(EXCERPTED DATA)

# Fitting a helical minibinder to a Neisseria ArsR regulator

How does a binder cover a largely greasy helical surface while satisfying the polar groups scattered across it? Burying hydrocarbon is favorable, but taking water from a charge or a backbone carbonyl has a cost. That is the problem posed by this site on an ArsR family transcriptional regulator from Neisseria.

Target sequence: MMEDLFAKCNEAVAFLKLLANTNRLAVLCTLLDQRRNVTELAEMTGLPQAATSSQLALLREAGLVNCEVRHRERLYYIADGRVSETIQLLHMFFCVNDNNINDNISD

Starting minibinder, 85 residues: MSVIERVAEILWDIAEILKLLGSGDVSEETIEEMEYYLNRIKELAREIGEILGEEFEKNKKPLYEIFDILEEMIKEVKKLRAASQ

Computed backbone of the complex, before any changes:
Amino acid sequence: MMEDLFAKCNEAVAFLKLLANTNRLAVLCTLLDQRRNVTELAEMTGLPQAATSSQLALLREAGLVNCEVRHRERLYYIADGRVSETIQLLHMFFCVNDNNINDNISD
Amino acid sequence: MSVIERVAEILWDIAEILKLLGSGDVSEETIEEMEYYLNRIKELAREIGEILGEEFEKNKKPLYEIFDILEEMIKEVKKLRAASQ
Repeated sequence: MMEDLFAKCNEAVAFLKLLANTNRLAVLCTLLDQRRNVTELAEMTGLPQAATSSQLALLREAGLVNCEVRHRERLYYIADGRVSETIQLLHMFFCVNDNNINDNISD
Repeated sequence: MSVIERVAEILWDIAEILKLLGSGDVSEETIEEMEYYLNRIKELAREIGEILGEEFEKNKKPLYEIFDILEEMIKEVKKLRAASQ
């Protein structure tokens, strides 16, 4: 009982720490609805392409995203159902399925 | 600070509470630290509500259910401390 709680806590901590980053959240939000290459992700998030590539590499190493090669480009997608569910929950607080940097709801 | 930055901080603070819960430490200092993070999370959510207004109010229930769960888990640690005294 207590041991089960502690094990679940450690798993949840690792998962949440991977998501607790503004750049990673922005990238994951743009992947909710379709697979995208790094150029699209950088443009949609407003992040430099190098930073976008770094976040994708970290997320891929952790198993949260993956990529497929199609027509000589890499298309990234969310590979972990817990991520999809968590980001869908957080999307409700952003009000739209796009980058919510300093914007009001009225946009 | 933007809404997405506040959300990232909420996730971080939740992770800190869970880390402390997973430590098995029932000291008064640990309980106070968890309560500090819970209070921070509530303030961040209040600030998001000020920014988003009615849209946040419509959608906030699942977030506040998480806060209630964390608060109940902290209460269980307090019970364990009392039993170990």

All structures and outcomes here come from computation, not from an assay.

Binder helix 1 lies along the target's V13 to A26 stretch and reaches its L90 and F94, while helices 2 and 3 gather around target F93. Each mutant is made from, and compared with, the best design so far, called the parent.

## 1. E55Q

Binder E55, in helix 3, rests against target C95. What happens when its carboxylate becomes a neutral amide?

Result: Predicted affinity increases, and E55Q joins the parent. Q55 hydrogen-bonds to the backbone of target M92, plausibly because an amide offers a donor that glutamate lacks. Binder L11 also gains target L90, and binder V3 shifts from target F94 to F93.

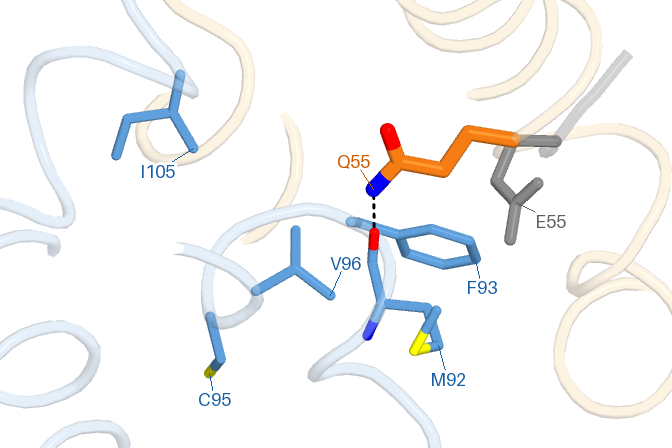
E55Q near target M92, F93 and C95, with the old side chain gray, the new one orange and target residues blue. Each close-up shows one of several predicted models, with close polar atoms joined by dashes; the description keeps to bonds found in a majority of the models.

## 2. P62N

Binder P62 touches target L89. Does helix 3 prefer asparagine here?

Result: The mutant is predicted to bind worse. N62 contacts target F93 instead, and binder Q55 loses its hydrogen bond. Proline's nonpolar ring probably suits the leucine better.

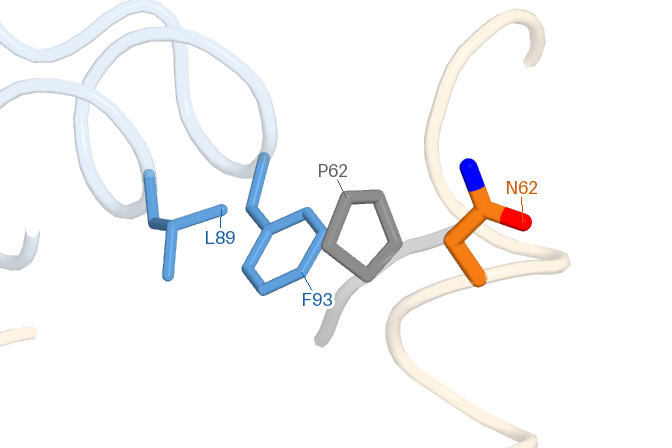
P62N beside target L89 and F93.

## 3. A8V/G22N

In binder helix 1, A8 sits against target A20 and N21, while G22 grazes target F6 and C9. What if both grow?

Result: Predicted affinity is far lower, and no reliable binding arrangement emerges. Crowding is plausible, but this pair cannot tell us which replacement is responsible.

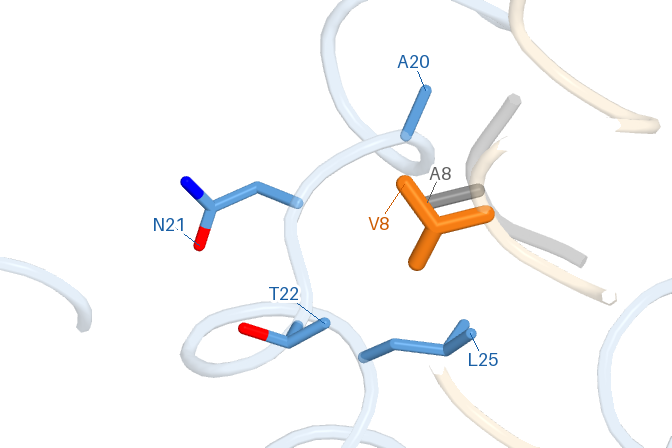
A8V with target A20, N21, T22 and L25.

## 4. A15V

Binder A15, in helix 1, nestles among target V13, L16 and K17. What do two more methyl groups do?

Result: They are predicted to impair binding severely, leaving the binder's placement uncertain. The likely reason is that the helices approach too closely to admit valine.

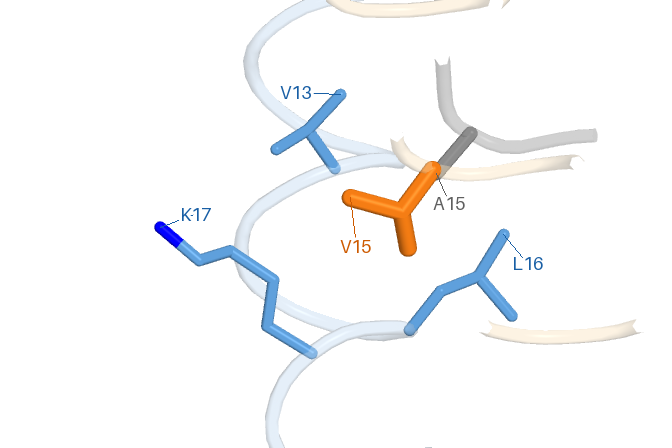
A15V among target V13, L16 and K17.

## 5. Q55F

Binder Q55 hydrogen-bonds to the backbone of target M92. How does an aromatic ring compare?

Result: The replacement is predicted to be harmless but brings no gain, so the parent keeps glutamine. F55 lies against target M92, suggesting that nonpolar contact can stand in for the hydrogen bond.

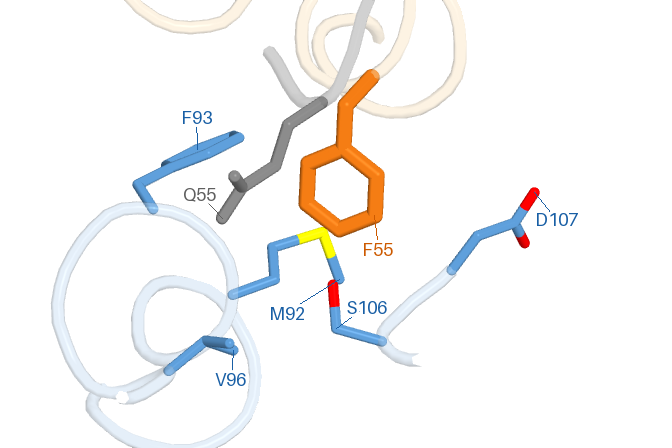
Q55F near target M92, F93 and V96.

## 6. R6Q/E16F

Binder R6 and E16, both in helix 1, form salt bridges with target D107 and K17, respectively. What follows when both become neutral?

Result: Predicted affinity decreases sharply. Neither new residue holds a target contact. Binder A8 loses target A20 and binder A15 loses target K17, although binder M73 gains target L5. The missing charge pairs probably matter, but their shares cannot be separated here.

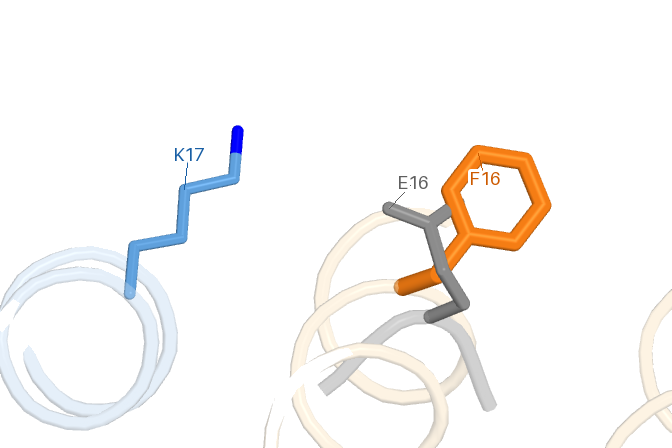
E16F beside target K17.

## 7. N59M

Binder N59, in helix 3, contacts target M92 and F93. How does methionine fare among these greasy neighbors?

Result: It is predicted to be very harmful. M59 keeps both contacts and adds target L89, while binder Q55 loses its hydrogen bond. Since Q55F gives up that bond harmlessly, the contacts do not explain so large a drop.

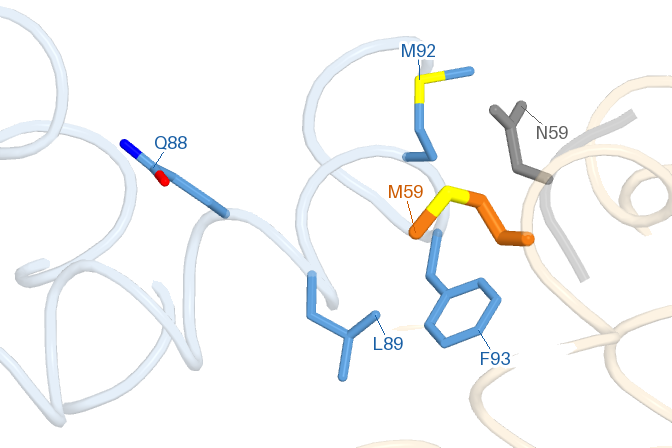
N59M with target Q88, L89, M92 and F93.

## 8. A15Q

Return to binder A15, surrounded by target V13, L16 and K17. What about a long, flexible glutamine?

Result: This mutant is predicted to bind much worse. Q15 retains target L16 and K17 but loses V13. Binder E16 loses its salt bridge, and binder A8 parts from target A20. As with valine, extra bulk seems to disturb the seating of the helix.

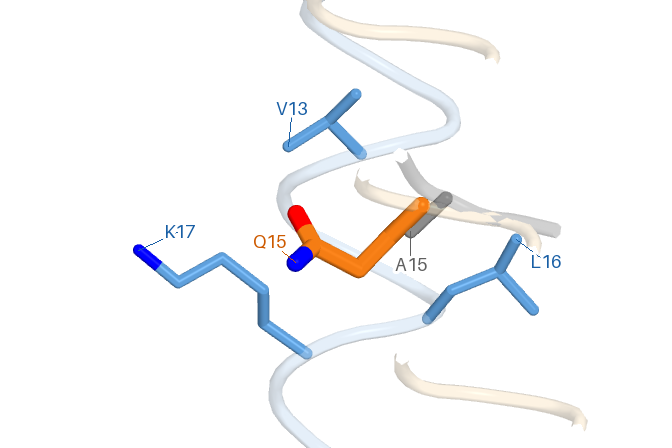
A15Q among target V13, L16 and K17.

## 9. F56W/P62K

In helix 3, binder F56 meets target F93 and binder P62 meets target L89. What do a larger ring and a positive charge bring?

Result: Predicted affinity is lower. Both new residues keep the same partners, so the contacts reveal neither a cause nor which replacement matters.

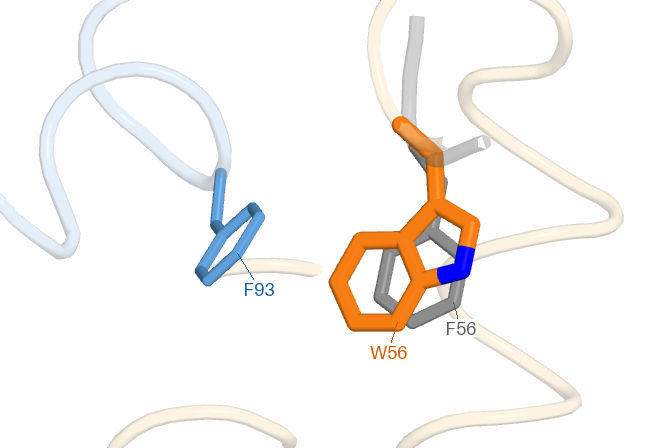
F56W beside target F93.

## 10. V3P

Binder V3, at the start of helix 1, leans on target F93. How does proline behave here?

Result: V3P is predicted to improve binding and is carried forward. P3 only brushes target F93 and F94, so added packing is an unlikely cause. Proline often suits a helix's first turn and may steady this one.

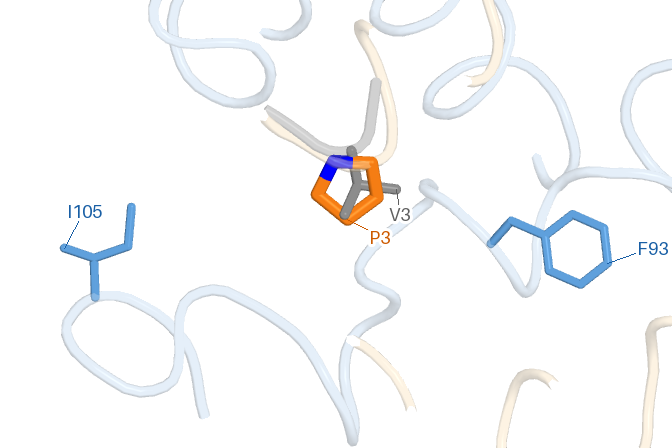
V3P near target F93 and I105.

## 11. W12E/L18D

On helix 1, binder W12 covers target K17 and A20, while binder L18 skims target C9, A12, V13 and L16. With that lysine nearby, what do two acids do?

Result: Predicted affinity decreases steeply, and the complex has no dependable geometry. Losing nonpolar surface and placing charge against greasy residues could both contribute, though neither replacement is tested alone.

(End EXCERPTED DATA)

## PROBLEM TO SOLVE
Search the entries for the word "worse" and gather every line where it appears.

## WRITTEN REPLY
Result: The mutant is predicted to bind worse. N62 contacts target F93 instead, and binder Q55 loses its hydrogen bond. Proline's nonpolar ring probably suits the leucine better.
Result: This mutant is predicted to bind much worse. Q15 retains target L16 and K17 but loses V13. Binder E16 loses its salt bridge, and binder A8 parts from target A20. As with valine, extra bulk seems to disturb the seating of the helix.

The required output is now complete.